*Your assignment:*
From the entries below, retype only the lines from the one with "Structures and binding" through the one with "## H:S57G/H:D59G/L:D31S", exactly as written.

*Source data:*
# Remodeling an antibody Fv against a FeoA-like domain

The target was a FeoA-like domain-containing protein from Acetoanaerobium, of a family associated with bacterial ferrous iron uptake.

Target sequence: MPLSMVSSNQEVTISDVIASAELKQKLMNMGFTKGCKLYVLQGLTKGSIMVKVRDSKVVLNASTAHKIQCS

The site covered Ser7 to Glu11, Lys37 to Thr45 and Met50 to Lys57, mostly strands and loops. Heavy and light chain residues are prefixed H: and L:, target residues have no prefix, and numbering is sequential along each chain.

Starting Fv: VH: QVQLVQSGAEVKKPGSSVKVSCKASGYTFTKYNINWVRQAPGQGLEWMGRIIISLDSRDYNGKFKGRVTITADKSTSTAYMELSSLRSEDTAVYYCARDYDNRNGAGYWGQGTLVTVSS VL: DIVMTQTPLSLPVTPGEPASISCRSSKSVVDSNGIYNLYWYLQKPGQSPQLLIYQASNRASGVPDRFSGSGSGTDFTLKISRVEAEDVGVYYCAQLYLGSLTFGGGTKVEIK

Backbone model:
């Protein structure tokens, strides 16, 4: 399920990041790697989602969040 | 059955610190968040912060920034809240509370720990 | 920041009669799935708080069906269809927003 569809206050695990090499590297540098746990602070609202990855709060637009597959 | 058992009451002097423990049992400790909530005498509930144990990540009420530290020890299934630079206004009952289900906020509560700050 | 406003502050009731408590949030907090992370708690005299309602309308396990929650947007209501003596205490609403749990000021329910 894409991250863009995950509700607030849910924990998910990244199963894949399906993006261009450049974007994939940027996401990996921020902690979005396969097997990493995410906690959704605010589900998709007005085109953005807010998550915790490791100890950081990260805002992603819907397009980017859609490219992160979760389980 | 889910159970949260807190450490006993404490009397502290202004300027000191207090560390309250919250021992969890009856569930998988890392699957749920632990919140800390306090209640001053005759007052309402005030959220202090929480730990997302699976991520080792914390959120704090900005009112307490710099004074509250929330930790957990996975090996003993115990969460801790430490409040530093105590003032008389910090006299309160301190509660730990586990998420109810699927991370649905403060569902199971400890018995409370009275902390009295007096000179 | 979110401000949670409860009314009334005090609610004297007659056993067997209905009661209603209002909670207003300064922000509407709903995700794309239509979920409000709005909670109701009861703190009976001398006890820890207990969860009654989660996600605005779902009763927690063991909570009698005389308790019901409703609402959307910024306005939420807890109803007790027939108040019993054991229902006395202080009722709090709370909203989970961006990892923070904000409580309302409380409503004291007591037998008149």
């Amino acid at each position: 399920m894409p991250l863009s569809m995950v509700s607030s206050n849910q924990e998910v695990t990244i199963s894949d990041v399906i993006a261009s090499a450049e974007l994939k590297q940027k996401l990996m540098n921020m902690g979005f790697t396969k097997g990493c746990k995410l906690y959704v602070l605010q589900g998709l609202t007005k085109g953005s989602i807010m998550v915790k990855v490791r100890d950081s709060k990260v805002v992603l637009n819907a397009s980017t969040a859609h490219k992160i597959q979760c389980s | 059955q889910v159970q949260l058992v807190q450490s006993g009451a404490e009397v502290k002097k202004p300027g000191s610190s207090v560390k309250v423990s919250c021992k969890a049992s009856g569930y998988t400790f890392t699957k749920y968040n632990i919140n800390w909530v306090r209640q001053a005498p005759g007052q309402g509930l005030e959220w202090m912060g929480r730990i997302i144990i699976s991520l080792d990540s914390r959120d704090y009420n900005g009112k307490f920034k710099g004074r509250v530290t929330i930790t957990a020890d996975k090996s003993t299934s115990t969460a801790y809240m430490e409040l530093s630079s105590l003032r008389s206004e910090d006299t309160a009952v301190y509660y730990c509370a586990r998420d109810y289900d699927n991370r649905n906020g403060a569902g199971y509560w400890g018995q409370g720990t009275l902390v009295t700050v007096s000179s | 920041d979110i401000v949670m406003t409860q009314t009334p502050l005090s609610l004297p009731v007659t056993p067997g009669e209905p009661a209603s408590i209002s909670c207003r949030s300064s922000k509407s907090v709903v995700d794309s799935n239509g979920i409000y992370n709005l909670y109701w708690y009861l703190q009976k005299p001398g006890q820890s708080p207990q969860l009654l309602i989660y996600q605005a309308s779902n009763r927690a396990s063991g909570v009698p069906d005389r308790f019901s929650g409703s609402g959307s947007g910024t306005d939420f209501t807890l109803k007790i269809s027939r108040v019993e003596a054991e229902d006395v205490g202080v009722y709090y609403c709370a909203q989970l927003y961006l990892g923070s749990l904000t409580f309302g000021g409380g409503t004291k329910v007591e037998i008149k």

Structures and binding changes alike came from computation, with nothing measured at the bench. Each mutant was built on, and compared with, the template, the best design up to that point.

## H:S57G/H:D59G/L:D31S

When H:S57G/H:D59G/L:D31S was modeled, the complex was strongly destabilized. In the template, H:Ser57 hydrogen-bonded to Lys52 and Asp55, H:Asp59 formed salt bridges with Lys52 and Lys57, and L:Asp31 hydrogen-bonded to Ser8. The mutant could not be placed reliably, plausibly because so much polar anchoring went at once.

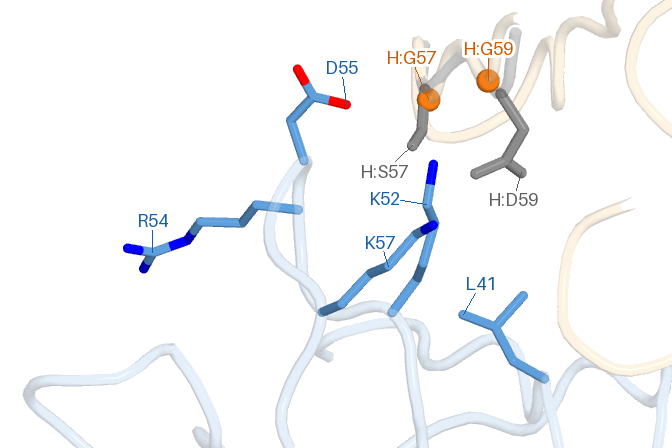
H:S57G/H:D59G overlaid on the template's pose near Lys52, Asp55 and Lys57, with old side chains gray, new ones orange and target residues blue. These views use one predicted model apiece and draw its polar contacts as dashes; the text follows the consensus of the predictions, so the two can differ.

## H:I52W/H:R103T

*Solution for this exercise:*
Structures and binding changes alike came from computation, with nothing measured at the bench. Each mutant was built on, and compared with, the template, the best design up to that point.

## H:S57G/H:D59G/L:D31S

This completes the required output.